Directions for this task » Within the records that follow, find every line containing the string "laid". Copy those lines.

Stored entries »
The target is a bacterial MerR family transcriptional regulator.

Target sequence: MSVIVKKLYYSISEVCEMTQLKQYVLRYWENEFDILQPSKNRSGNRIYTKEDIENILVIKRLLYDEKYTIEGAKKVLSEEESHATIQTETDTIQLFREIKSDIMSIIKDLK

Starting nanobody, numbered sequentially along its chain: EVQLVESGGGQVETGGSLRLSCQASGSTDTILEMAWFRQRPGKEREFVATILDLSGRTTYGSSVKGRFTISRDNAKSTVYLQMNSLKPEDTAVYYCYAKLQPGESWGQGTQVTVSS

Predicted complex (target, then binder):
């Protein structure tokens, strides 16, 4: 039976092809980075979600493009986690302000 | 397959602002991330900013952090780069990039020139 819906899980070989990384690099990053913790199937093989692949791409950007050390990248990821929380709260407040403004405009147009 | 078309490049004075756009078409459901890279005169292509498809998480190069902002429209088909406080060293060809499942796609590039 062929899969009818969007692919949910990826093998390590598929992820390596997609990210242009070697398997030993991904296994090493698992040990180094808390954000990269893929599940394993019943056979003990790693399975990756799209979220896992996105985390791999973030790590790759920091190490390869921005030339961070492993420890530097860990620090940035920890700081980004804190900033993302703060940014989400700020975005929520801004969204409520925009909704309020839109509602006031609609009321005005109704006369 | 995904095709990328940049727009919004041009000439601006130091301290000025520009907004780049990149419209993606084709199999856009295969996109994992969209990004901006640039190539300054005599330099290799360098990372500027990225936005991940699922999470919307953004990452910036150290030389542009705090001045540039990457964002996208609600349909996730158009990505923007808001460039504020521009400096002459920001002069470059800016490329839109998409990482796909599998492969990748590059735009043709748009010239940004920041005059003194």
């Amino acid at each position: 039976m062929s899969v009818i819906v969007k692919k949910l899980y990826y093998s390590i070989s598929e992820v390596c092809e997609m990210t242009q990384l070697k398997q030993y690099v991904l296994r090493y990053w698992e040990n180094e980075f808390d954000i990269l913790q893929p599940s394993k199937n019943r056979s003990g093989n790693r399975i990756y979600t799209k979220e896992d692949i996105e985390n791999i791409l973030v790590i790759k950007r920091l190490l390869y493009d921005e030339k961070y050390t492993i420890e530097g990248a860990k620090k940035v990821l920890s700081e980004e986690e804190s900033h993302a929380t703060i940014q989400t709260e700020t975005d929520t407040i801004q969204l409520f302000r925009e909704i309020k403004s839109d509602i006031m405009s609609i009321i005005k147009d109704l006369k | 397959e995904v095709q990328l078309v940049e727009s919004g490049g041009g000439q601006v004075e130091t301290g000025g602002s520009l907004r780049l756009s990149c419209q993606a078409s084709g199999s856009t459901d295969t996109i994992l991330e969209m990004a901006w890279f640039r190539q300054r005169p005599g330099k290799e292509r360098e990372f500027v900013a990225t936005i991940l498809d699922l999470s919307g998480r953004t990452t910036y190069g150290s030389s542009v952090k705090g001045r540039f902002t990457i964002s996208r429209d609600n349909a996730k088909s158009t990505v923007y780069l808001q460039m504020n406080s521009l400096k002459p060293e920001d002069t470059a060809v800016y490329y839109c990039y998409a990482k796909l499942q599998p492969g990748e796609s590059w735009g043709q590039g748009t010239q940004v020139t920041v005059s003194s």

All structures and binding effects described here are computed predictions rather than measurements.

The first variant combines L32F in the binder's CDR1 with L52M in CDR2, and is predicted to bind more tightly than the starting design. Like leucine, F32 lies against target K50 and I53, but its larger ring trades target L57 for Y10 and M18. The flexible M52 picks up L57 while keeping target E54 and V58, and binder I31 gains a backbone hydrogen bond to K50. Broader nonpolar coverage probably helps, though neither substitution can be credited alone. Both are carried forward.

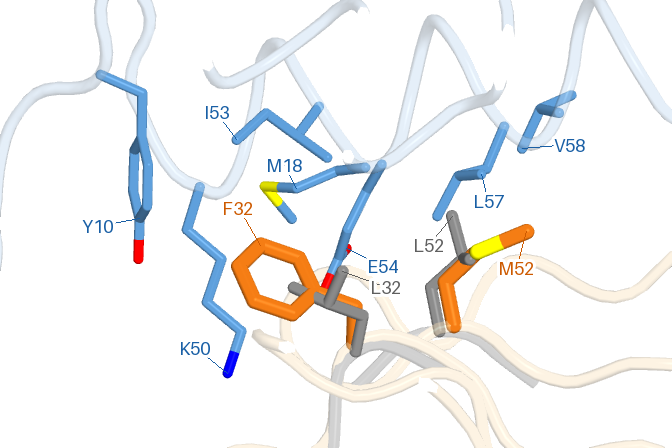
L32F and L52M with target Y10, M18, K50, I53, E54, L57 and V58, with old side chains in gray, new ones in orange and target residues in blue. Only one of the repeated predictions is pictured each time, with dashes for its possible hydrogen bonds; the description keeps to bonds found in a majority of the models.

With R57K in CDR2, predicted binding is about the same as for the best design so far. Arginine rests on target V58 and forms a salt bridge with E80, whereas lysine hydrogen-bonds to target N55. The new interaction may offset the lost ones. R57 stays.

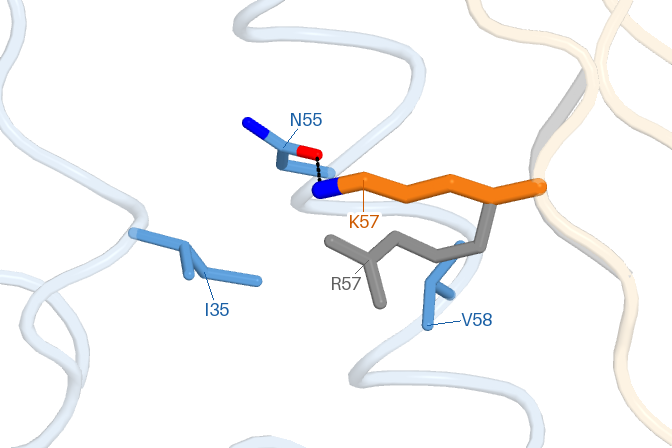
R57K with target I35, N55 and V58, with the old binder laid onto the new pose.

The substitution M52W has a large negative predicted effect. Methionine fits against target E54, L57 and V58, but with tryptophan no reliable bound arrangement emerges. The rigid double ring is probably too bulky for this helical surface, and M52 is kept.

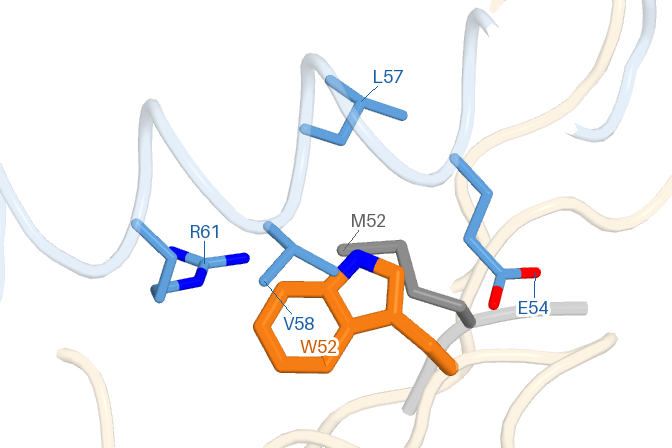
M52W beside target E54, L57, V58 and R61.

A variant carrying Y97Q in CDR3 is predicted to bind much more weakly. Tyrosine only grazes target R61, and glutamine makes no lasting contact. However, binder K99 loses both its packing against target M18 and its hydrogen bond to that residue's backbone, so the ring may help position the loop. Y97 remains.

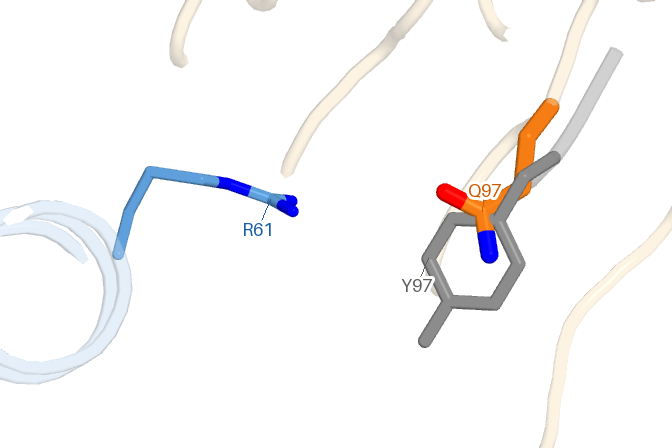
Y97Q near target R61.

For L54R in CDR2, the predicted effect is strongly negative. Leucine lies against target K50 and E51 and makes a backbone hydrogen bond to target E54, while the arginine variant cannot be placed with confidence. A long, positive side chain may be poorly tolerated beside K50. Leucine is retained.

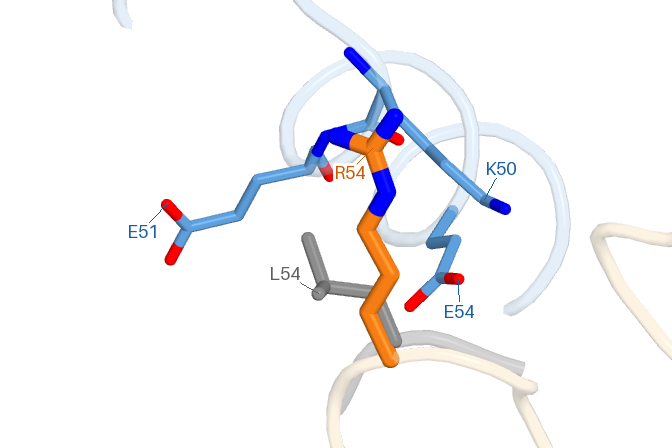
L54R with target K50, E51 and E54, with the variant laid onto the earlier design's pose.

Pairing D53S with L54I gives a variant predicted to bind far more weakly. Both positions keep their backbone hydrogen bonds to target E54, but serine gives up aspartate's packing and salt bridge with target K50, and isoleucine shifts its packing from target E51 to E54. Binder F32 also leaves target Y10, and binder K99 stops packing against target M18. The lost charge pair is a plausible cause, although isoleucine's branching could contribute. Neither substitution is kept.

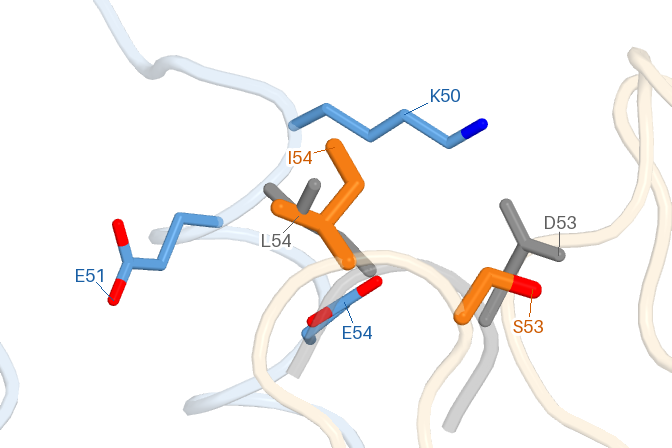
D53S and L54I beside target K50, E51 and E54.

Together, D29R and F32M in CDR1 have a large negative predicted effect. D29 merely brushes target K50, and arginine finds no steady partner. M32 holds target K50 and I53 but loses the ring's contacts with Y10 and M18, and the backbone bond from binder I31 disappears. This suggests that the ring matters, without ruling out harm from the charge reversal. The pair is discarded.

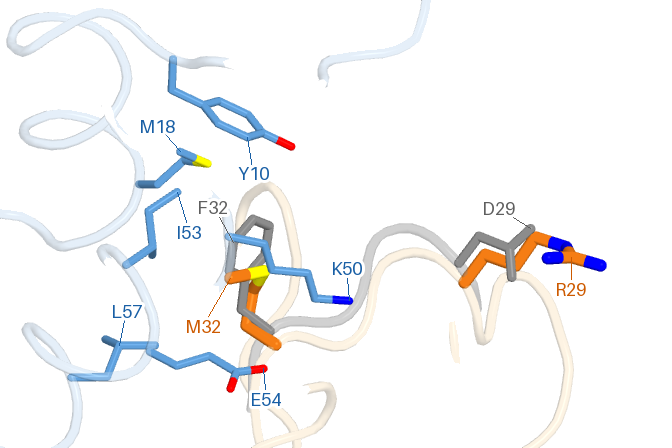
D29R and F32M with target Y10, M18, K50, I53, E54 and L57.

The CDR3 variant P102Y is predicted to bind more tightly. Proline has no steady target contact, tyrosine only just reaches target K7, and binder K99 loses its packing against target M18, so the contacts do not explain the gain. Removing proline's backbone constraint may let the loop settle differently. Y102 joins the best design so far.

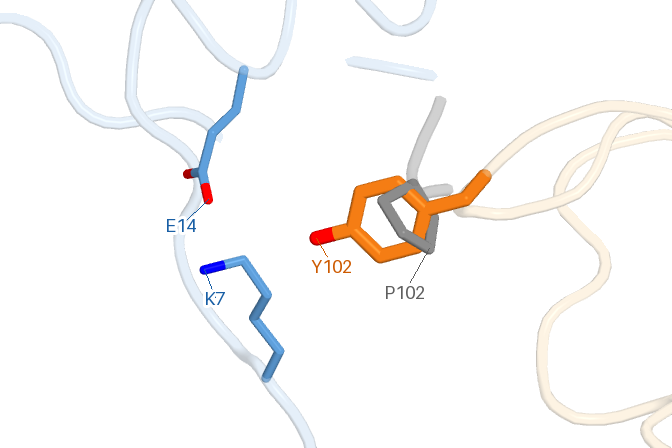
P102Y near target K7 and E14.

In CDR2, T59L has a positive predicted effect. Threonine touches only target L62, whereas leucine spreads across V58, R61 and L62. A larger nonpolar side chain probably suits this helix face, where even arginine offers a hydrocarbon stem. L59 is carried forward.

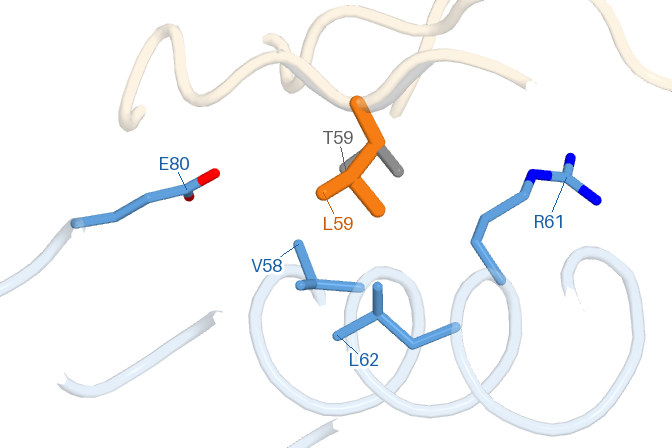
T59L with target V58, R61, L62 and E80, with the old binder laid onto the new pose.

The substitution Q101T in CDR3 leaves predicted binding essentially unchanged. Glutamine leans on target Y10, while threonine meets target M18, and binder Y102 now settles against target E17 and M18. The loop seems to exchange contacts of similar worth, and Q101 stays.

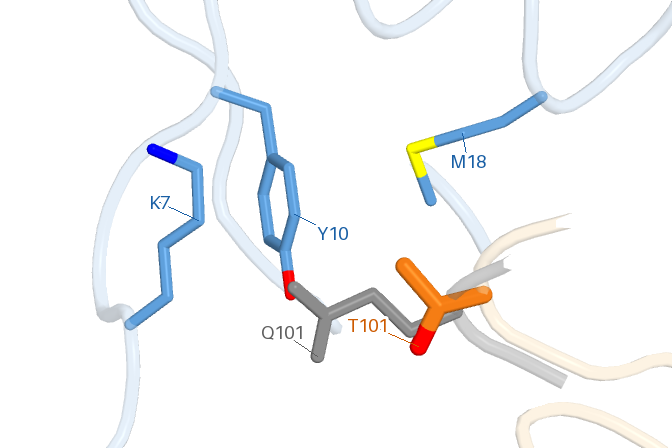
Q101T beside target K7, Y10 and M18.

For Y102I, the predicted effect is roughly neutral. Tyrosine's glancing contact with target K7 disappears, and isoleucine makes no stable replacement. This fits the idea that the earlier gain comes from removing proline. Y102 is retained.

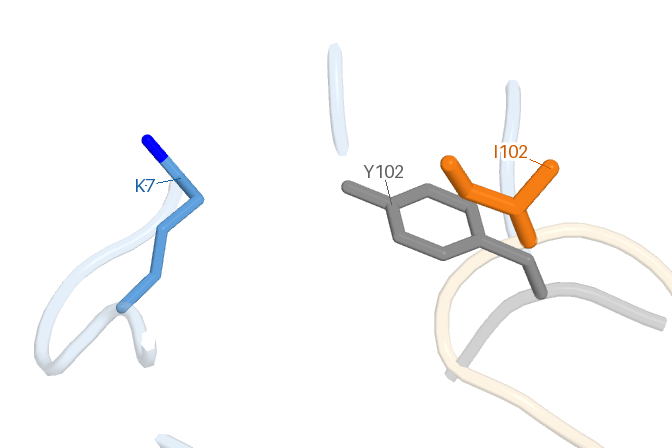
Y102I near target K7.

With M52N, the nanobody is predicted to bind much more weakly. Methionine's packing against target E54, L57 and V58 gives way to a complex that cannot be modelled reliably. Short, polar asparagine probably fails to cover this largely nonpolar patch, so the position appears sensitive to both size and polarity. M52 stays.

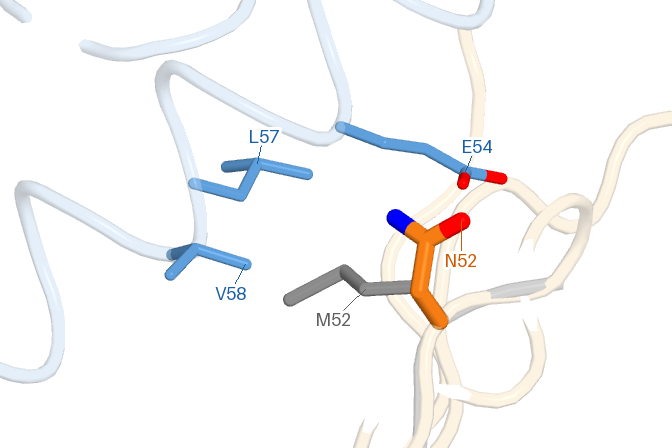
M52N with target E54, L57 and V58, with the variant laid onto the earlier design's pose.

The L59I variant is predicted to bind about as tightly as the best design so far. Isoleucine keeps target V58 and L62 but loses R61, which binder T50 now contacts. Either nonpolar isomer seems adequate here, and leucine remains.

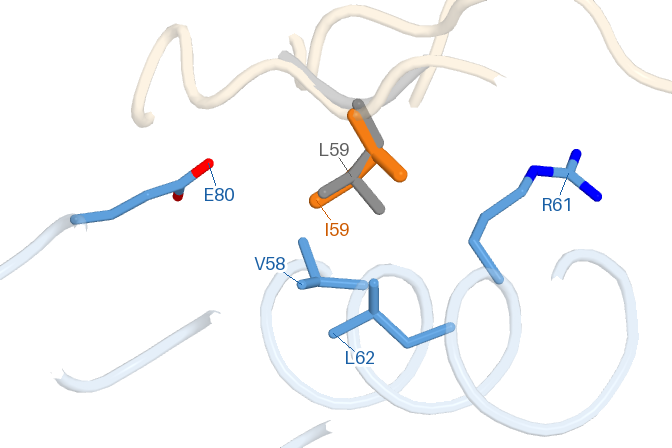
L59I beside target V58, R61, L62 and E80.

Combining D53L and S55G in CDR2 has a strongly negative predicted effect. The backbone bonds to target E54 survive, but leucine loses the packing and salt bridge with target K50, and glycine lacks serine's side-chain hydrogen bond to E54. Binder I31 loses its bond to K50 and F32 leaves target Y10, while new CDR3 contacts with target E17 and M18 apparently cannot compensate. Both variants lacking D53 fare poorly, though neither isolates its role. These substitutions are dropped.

Exercise solution »
R57K with target I35, N55 and V58, with the old binder laid onto the new pose.
L54R with target K50, E51 and E54, with the variant laid onto the earlier design's pose.
T59L with target V58, R61, L62 and E80, with the old binder laid onto the new pose.
M52N with target E54, L57 and V58, with the variant laid onto the earlier design's pose.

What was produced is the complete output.